(Records from a collection)
.....

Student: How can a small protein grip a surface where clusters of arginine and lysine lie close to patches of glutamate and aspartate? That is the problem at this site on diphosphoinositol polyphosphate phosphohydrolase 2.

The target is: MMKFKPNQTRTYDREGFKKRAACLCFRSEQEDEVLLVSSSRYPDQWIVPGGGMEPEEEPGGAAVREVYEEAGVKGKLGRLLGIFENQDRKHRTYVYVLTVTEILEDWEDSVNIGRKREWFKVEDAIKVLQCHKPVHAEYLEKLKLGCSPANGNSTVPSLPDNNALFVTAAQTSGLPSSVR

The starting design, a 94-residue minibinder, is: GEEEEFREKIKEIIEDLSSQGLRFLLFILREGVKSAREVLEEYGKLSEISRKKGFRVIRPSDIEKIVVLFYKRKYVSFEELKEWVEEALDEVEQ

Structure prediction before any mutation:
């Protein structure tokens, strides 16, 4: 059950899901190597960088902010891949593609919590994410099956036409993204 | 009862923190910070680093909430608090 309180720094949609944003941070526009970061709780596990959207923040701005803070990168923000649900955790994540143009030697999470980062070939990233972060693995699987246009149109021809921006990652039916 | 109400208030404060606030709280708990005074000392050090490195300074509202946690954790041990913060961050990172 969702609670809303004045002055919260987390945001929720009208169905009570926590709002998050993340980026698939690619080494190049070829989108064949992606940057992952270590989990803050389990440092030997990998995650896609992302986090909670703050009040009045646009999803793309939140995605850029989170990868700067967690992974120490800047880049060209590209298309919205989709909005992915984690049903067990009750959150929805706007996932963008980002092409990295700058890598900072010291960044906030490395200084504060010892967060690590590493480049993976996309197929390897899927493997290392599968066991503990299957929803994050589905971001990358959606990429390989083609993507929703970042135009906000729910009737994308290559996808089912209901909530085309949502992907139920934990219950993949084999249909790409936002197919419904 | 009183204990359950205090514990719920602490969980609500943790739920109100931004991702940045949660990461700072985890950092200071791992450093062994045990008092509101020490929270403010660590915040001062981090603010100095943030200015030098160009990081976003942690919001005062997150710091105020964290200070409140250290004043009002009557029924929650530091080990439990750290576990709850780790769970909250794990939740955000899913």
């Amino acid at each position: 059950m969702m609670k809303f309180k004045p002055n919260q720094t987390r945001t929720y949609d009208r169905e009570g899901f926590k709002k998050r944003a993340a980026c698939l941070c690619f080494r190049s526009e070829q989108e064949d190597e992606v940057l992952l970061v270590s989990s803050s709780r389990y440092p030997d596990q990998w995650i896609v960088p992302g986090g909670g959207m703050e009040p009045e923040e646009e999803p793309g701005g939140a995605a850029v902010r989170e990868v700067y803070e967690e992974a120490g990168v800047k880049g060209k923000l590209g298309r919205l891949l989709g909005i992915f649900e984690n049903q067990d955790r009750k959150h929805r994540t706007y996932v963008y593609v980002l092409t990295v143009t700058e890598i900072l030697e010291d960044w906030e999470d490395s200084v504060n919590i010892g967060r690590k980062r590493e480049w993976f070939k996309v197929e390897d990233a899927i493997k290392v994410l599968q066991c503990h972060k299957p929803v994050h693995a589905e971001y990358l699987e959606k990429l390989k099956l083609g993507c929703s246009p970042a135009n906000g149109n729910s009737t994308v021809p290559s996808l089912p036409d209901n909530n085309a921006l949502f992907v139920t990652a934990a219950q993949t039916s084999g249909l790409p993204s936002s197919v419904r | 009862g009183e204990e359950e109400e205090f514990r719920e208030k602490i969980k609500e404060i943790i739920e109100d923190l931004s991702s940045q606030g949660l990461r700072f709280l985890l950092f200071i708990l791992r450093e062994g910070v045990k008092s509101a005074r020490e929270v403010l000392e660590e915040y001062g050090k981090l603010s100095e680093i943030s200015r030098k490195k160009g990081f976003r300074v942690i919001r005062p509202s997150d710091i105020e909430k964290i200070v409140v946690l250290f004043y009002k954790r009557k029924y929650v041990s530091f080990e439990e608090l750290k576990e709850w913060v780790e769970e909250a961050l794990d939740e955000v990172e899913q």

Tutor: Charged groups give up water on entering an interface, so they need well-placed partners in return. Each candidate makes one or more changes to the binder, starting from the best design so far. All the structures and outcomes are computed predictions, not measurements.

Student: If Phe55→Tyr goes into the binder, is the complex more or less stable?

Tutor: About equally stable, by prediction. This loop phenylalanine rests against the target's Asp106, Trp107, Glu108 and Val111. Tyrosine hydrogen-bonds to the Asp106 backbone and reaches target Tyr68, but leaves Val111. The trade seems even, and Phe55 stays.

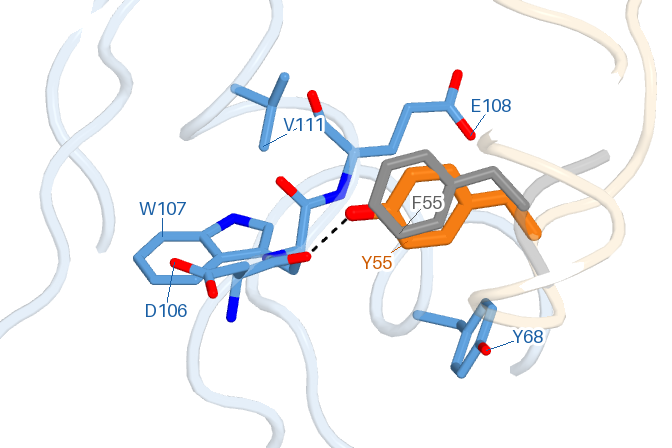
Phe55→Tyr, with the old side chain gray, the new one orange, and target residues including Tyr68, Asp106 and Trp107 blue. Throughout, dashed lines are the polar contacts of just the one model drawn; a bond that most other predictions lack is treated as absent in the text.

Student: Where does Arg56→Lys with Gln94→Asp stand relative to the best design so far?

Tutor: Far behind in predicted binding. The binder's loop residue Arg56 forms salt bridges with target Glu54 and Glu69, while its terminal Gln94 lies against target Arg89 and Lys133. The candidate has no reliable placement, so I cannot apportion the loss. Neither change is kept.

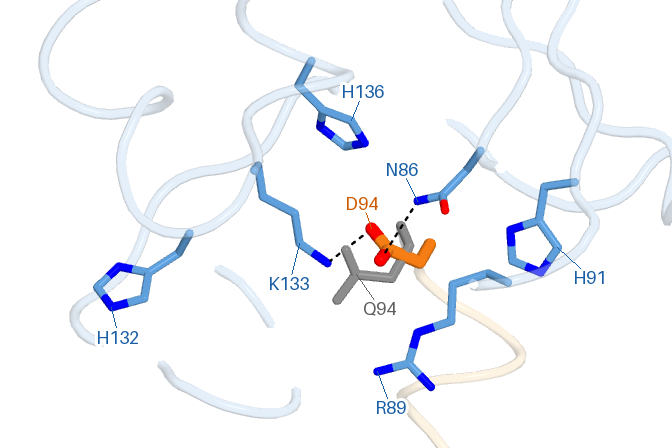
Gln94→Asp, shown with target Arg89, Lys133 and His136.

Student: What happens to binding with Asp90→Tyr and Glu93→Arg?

.....

Action item: The lines running from the start of the data through the one that contains "Structure prediction before" should be reproduced exactly, and only those.

Answer to this task:
Student: How can a small protein grip a surface where clusters of arginine and lysine lie close to patches of glutamate and aspartate? That is the problem at this site on diphosphoinositol polyphosphate phosphohydrolase 2.

The target is: MMKFKPNQTRTYDREGFKKRAACLCFRSEQEDEVLLVSSSRYPDQWIVPGGGMEPEEEPGGAAVREVYEEAGVKGKLGRLLGIFENQDRKHRTYVYVLTVTEILEDWEDSVNIGRKREWFKVEDAIKVLQCHKPVHAEYLEKLKLGCSPANGNSTVPSLPDNNALFVTAAQTSGLPSSVR

The starting design, a 94-residue minibinder, is: GEEEEFREKIKEIIEDLSSQGLRFLLFILREGVKSAREVLEEYGKLSEISRKKGFRVIRPSDIEKIVVLFYKRKYVSFEELKEWVEEALDEVEQ

Structure prediction before any mutation:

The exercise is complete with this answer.